# What is needed:
Report every line in the records below that holds the word "could".

# Data:
Segment Open

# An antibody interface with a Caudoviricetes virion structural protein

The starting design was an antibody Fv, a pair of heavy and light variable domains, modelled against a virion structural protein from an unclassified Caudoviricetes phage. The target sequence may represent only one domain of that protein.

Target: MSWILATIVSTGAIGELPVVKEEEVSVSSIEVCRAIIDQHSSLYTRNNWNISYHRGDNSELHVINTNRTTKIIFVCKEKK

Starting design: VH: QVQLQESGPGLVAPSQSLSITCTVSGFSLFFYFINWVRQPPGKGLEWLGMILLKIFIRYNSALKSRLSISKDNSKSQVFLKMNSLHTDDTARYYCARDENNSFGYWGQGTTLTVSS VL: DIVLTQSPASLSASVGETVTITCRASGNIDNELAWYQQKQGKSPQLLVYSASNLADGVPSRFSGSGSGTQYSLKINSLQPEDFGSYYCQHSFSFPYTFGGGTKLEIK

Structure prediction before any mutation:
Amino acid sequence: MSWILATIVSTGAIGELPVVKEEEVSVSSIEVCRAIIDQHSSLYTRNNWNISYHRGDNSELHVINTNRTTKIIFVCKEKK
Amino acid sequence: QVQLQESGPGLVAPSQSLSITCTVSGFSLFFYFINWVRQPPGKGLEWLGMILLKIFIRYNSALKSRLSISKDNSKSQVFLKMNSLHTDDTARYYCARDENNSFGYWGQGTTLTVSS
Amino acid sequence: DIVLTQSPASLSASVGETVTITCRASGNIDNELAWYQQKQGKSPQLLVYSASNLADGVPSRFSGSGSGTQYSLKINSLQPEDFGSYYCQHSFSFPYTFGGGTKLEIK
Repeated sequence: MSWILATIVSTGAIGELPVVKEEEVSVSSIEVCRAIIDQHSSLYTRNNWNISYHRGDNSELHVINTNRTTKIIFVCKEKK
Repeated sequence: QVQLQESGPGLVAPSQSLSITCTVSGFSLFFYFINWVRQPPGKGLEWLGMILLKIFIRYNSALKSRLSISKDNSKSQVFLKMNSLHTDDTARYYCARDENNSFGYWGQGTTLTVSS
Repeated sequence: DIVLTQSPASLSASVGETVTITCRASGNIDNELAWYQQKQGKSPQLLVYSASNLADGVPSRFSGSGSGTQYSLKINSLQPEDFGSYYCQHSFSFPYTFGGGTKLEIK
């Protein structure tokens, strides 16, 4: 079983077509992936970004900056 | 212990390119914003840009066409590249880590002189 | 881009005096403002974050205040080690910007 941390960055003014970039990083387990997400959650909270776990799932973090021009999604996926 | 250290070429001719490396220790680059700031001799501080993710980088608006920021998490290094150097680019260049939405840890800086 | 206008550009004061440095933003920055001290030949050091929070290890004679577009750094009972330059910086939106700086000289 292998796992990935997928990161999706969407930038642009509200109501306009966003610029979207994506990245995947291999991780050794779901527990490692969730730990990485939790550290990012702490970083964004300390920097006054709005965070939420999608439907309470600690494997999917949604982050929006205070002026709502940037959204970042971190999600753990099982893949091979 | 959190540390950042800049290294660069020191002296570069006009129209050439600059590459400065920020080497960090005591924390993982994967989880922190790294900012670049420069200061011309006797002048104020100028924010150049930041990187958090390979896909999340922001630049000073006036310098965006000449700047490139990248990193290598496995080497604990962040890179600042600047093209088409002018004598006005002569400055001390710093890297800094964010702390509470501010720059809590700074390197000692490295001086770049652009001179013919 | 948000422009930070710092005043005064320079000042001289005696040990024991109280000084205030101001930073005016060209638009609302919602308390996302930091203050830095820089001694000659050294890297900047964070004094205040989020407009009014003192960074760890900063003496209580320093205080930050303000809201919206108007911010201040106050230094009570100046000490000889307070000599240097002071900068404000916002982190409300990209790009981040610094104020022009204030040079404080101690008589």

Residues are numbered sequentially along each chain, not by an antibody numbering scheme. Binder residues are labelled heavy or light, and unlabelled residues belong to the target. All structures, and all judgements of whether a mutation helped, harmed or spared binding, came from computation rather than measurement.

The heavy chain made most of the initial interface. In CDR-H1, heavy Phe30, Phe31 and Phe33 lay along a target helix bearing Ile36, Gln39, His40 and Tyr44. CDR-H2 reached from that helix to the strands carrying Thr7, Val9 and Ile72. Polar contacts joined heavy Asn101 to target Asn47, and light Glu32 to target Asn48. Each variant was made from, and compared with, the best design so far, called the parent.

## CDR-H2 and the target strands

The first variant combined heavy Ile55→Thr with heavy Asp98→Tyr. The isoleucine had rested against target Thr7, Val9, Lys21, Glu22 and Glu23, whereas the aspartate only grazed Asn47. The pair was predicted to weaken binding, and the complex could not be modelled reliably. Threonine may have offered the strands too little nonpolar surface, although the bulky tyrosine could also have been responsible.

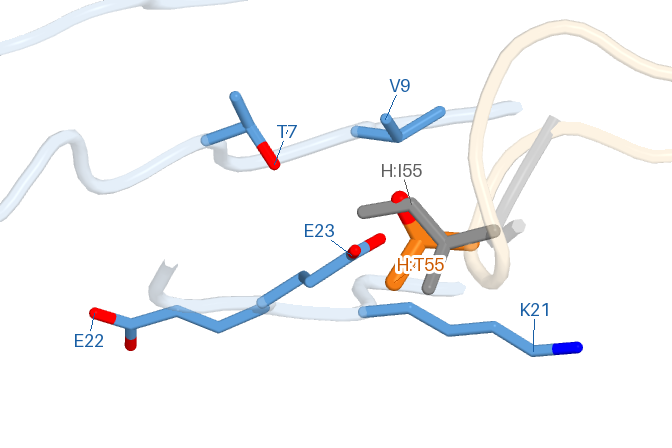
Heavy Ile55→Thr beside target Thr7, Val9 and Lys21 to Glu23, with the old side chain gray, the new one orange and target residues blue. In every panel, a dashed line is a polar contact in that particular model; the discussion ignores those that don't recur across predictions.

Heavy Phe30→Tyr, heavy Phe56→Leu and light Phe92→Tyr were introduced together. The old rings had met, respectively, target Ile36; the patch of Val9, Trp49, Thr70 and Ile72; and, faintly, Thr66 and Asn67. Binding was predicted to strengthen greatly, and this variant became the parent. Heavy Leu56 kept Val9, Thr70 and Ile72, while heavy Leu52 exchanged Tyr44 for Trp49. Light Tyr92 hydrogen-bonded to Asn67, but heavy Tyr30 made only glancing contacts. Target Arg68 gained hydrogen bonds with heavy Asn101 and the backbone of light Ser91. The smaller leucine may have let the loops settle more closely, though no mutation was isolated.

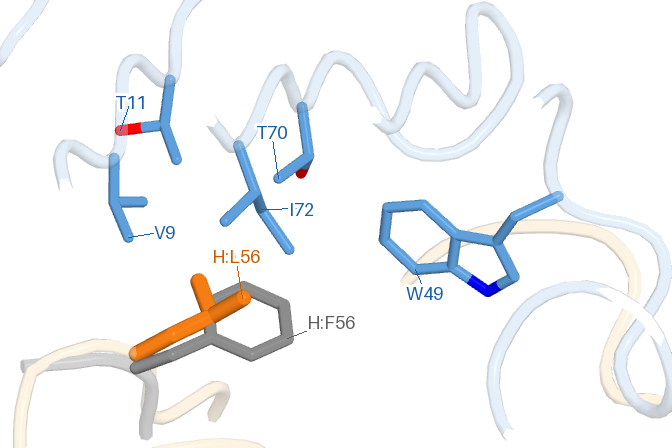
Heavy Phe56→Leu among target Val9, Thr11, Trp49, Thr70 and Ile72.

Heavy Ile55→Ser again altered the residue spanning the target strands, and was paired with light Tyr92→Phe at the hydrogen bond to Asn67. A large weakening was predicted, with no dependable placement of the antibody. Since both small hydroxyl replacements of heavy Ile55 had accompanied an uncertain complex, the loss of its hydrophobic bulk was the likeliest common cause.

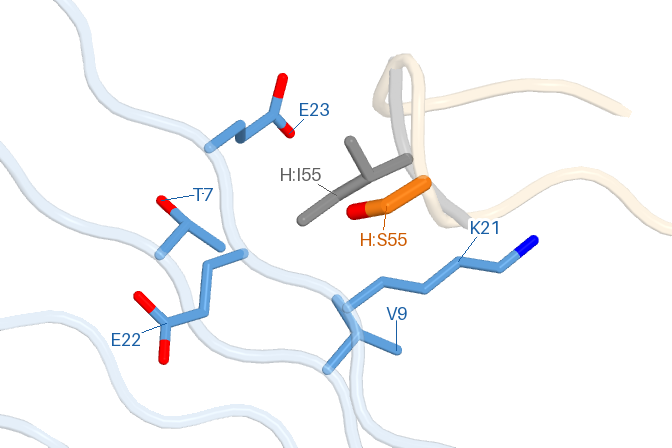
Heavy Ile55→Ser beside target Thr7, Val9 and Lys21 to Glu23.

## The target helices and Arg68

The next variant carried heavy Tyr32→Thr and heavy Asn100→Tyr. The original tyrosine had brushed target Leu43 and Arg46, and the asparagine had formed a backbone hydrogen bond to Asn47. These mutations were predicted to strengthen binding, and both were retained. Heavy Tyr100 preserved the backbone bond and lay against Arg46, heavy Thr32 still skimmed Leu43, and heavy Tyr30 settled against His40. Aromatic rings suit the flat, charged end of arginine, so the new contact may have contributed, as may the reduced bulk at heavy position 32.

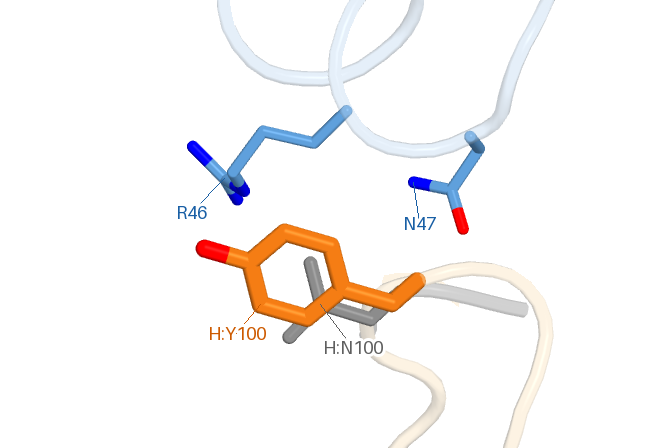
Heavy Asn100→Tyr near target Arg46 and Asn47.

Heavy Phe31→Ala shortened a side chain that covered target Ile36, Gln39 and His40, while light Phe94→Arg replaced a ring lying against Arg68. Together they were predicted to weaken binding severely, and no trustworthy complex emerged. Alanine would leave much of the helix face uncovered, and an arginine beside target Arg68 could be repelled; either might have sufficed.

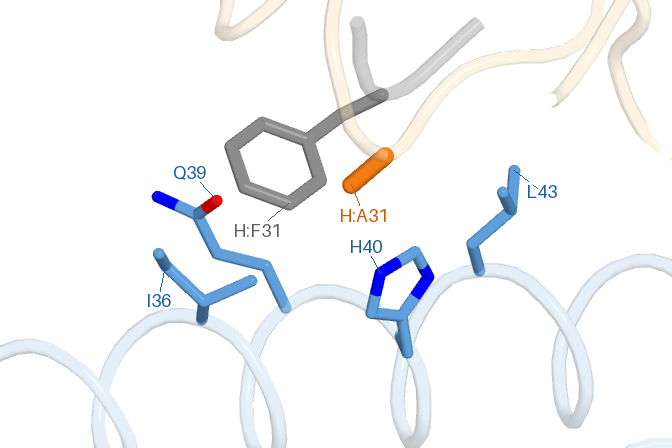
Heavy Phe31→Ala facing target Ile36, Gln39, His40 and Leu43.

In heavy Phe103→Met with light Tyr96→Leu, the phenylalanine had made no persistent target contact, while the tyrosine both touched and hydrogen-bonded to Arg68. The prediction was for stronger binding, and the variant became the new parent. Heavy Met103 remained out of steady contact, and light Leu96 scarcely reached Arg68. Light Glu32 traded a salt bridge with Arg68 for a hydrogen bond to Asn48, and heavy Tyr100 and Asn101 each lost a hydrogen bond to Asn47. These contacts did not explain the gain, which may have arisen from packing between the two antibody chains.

Segment Closed

# Output of the task:
The first variant combined heavy Ile55→Thr with heavy Asp98→Tyr. The isoleucine had rested against target Thr7, Val9, Lys21, Glu22 and Glu23, whereas the aspartate only grazed Asn47. The pair was predicted to weaken binding, and the complex could not be modelled reliably. Threonine may have offered the strands too little nonpolar surface, although the bulky tyrosine could also have been responsible.
Heavy Phe31→Ala shortened a side chain that covered target Ile36, Gln39 and His40, while light Phe94→Arg replaced a ring lying against Arg68. Together they were predicted to weaken binding severely, and no trustworthy complex emerged. Alanine would leave much of the helix face uncovered, and an arginine beside target Arg68 could be repelled; either might have sufficed.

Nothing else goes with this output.